En un fenómeno en ascenso: cada vez más, pequeños y medianos empresarios de varios países se interesan por contribuir de alguna manera con la reducción del déficit social de sus países. Sin embargo, la duda que surge es cómo conciliar la necesidad de actuar en el área social y, al mismo tiempo, obedecer los mandamientos de la globalización que imponen las empresas. Frente a este interrogante, ha surgido un modelo de inversión para el Tercer Sector que no tiene comparación en el mundo: la “franquicia social”.
“La franquicia social se relaciona con proyectos sociales o comerciales.
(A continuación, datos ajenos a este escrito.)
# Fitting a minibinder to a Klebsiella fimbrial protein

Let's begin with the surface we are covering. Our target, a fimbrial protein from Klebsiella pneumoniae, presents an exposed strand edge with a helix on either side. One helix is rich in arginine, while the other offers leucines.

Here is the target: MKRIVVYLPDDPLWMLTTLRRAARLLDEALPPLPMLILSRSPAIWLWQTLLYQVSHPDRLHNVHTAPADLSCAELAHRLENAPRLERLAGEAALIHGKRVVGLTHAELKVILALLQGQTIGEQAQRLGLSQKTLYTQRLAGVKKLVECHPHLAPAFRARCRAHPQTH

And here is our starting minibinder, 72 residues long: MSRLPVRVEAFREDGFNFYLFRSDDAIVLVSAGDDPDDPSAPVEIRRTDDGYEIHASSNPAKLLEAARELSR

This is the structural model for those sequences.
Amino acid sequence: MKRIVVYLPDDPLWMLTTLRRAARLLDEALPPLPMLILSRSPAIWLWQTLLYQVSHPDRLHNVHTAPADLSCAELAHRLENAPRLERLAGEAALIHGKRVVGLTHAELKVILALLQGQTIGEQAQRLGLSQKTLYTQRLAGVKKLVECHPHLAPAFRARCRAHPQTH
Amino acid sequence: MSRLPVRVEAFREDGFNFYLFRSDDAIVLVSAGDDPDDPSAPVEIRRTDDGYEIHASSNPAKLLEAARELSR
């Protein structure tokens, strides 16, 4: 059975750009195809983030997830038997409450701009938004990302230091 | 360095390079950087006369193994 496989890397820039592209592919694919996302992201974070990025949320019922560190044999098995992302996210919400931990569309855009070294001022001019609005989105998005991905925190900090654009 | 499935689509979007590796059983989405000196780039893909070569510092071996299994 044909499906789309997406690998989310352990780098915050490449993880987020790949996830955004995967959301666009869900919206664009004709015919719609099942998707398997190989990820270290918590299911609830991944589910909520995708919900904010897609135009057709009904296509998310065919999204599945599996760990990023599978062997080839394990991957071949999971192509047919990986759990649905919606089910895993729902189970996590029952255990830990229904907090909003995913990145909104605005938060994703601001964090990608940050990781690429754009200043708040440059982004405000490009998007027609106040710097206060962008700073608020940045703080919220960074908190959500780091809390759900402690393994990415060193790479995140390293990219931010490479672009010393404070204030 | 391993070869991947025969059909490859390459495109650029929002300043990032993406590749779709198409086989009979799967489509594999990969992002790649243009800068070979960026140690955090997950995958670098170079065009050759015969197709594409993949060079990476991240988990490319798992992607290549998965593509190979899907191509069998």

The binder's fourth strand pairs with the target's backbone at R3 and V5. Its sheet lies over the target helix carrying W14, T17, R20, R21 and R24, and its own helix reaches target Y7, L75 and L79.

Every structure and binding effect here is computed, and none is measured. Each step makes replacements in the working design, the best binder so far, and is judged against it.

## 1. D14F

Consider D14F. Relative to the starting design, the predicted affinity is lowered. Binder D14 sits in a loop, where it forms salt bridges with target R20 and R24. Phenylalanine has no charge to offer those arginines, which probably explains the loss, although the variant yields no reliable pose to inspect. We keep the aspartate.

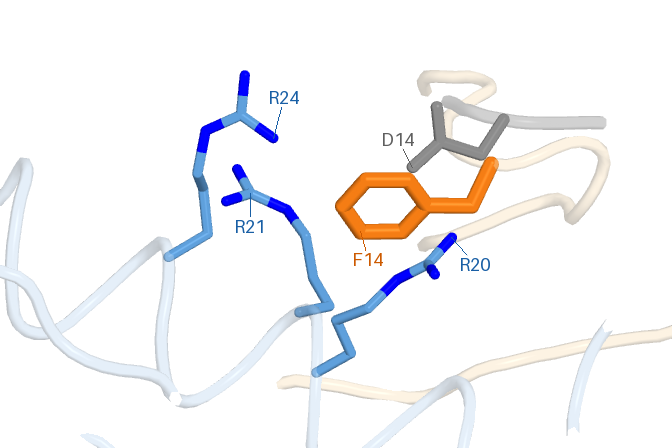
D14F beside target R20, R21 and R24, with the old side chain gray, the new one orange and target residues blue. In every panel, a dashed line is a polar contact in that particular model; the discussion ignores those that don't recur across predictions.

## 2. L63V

Así es como las pequeñas y medianas empresas pueden expandirse franquiciando la producción o comercialización de sus bienes o servicios entre sus empleados o profesionales externos, que no cuentan con recursos para comprar una franquicia”, explicó a Comercio y Justicia Horacio Krell, secretario de Relaciones Internacionales (RR.II.) de la Unión Argentina de Franquicias.

-¿De qué manera se financia este tipo de franquicias?
– En estos casos, se trata de aprovechar la capacidad del individuo para generar resultados, compensando su falta de capital financiero con el aporte de activos intangibles (conocimientos, actitud emprendedora, experiencia, capital intelectual y social).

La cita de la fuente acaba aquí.